El frescor de la mañana me hizo regresar a la casa por un abrigo cuando me dirigía hacia el hospital. Había despertado con los ojos pesándome como plomo después de un par de días madrugando. Miré mi reloj de pulsera, indicaba las ocho de la mañana. Lo cogí y me lo iba a colocar en la muñeca cuando sentí que alguien me tiraba de la ropa por detrás. La puerta estaba abierta. Quedé inmovilizado sin mayor explicación. Durante la primera detención me leyeron mis derechos y yo los escuchaba como el ocaso de los dioses mientras veía en el centro de aquel desastre a mi querida Eirene, dando giros en una armoniosa danza. Posteriormente, me imputaron como cómplice y mis oídos se secaron. Eirene se había fugado del hospital con la niña y le estaban siguiendo el rastro. Los pelos de mi cuerpo se levantaron como púas cuando me dictaron sentencia. Stefan había desaparecido, pero nadie aparentaba reparar en ello tanto como en el hecho de que yo no tenía el dinero. Daniel se quedó a cargo del niño.

Llevo un par de años haciendo el recuento, tratando de que mi memoria destemplada no me traicione. Te escribo estas líneas hijo mío, contándote tal y como lo hice a mi compañero de celda. Su tez y sus cabellos rizados me recuerdan cada día a ti.

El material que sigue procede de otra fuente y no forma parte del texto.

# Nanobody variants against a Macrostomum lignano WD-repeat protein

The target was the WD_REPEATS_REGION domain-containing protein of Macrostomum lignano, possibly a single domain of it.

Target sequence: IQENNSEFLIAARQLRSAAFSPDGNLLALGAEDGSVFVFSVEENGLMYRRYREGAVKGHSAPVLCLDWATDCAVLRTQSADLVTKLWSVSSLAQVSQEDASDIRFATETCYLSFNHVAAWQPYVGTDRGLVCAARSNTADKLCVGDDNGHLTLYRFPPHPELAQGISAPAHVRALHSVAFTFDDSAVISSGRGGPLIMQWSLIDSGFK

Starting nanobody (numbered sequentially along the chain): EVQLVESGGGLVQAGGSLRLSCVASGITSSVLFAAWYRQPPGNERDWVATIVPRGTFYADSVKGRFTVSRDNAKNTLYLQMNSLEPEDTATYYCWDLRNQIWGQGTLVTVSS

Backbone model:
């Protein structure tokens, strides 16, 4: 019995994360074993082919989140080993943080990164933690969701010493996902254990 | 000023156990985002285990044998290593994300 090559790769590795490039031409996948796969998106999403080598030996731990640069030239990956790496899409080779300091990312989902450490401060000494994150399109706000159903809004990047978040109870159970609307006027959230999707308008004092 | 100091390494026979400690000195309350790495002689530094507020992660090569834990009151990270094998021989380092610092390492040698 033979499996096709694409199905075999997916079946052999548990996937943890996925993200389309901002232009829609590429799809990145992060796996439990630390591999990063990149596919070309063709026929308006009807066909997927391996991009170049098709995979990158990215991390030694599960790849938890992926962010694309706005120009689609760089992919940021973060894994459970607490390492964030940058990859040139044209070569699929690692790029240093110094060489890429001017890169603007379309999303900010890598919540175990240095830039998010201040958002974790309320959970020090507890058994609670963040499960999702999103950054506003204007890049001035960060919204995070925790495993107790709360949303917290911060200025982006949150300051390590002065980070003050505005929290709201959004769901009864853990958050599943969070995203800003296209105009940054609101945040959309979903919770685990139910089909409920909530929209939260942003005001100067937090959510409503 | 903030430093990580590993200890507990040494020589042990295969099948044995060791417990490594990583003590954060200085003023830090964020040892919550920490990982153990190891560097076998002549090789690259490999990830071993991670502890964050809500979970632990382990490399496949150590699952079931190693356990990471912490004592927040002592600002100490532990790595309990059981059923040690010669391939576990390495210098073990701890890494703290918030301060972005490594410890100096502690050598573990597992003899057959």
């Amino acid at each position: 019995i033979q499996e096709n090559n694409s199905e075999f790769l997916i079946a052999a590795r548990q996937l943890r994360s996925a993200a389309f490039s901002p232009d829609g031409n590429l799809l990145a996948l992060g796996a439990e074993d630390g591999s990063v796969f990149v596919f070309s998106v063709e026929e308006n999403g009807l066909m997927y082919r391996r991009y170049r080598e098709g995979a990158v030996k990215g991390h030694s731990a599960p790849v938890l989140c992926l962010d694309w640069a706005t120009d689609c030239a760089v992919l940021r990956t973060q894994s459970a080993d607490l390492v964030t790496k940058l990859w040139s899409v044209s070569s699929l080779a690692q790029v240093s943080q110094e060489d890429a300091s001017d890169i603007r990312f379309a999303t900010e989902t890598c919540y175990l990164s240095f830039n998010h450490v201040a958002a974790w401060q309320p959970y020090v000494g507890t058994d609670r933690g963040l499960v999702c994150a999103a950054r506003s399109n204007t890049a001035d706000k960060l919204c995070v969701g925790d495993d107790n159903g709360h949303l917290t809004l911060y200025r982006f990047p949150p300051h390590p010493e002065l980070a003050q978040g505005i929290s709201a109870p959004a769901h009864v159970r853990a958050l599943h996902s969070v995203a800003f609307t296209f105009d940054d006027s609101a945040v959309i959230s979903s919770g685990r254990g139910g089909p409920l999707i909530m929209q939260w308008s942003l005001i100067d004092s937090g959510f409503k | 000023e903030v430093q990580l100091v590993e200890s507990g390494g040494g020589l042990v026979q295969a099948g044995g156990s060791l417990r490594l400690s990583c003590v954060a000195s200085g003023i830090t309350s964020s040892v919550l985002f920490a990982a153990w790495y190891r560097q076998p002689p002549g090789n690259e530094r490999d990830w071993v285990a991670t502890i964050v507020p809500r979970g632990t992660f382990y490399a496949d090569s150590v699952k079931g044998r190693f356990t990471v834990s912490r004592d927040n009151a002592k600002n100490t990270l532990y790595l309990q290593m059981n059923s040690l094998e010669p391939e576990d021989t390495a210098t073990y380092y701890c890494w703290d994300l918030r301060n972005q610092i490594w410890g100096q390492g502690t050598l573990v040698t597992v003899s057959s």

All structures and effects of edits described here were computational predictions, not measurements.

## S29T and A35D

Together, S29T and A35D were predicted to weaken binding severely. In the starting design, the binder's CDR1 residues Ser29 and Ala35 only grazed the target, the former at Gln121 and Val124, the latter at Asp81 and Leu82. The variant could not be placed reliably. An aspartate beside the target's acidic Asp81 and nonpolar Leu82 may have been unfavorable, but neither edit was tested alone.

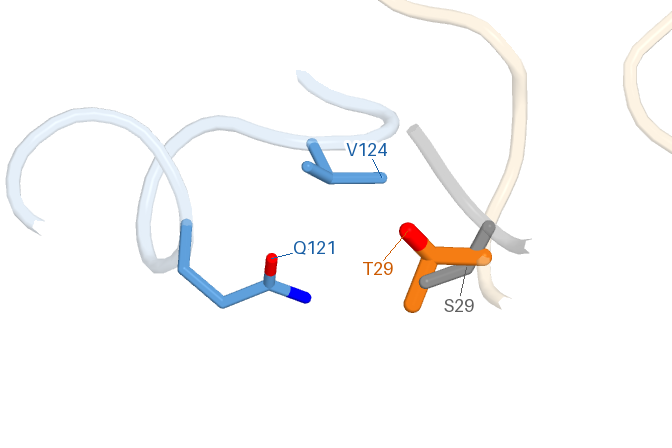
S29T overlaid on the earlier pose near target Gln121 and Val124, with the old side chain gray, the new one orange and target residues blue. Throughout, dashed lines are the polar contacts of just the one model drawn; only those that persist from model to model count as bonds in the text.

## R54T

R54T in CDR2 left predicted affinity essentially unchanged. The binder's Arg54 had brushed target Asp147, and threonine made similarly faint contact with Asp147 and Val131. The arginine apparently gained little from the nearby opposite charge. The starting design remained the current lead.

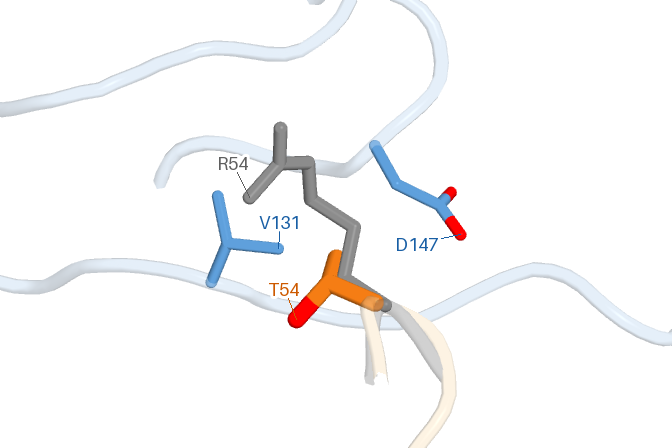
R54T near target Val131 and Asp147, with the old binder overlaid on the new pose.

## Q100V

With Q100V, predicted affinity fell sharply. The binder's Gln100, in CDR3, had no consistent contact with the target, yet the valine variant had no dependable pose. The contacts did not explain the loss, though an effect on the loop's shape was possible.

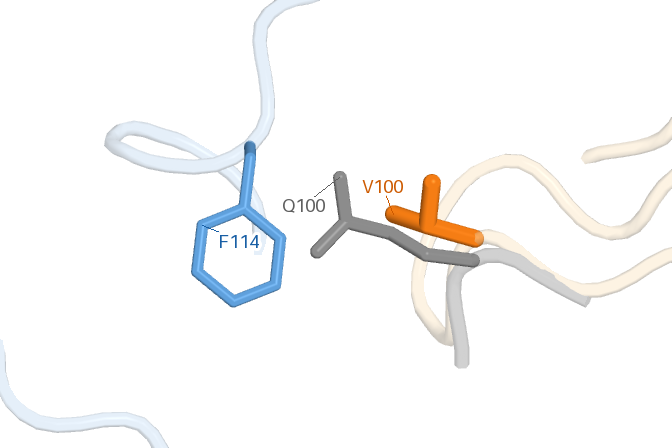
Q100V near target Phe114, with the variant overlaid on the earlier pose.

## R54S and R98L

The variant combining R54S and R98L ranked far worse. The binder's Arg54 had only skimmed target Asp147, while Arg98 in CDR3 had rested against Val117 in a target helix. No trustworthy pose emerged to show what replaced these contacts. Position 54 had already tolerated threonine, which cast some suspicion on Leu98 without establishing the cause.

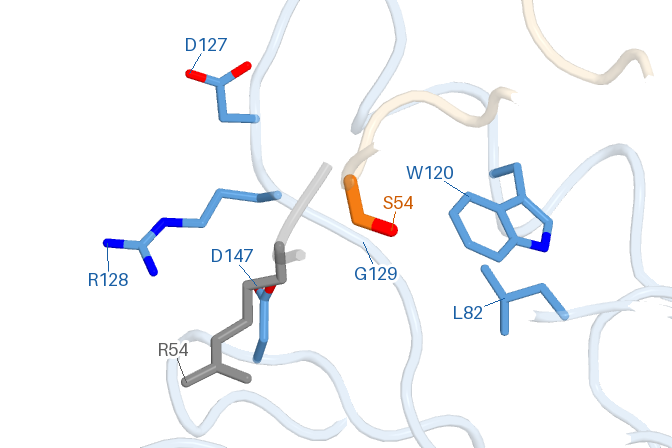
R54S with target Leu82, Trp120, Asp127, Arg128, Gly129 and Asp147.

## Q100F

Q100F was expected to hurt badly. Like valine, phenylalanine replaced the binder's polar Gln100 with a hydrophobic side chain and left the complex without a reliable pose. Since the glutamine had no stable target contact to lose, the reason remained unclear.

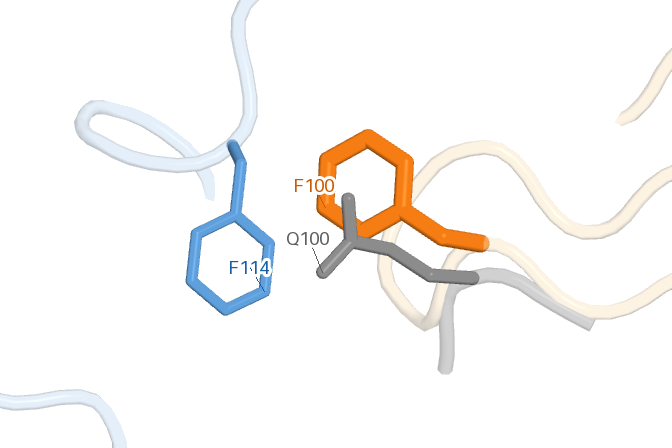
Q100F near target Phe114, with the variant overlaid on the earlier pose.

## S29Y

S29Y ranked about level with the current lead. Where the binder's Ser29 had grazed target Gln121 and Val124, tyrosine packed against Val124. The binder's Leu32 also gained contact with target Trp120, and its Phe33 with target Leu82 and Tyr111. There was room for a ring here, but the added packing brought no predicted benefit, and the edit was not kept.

“Nada está escrito hasta que se marca con fuego, esa sutil transición de sentimientos e ideas que llegan a convertirse en hechos”, en algún lado leí eso, y ahora creo que lo he vivido.

Tengo claro que no sé mucho de las mujeres, de los homosexuales, ni mucho menos de los niños de probeta; pero estoy seguro de que no hubo explotación materna ni de tu madre biológica ni gestante.

Suena la alarma en mi memoria, intemperante, serás tú Eirene o serás tú, hijo mío. Quizá moriré en esta prisión sin siquiera recordarlo. Rememora, búscalas tú si yo no llego a salir de este agujero. Es tu sangre, no lo olvides.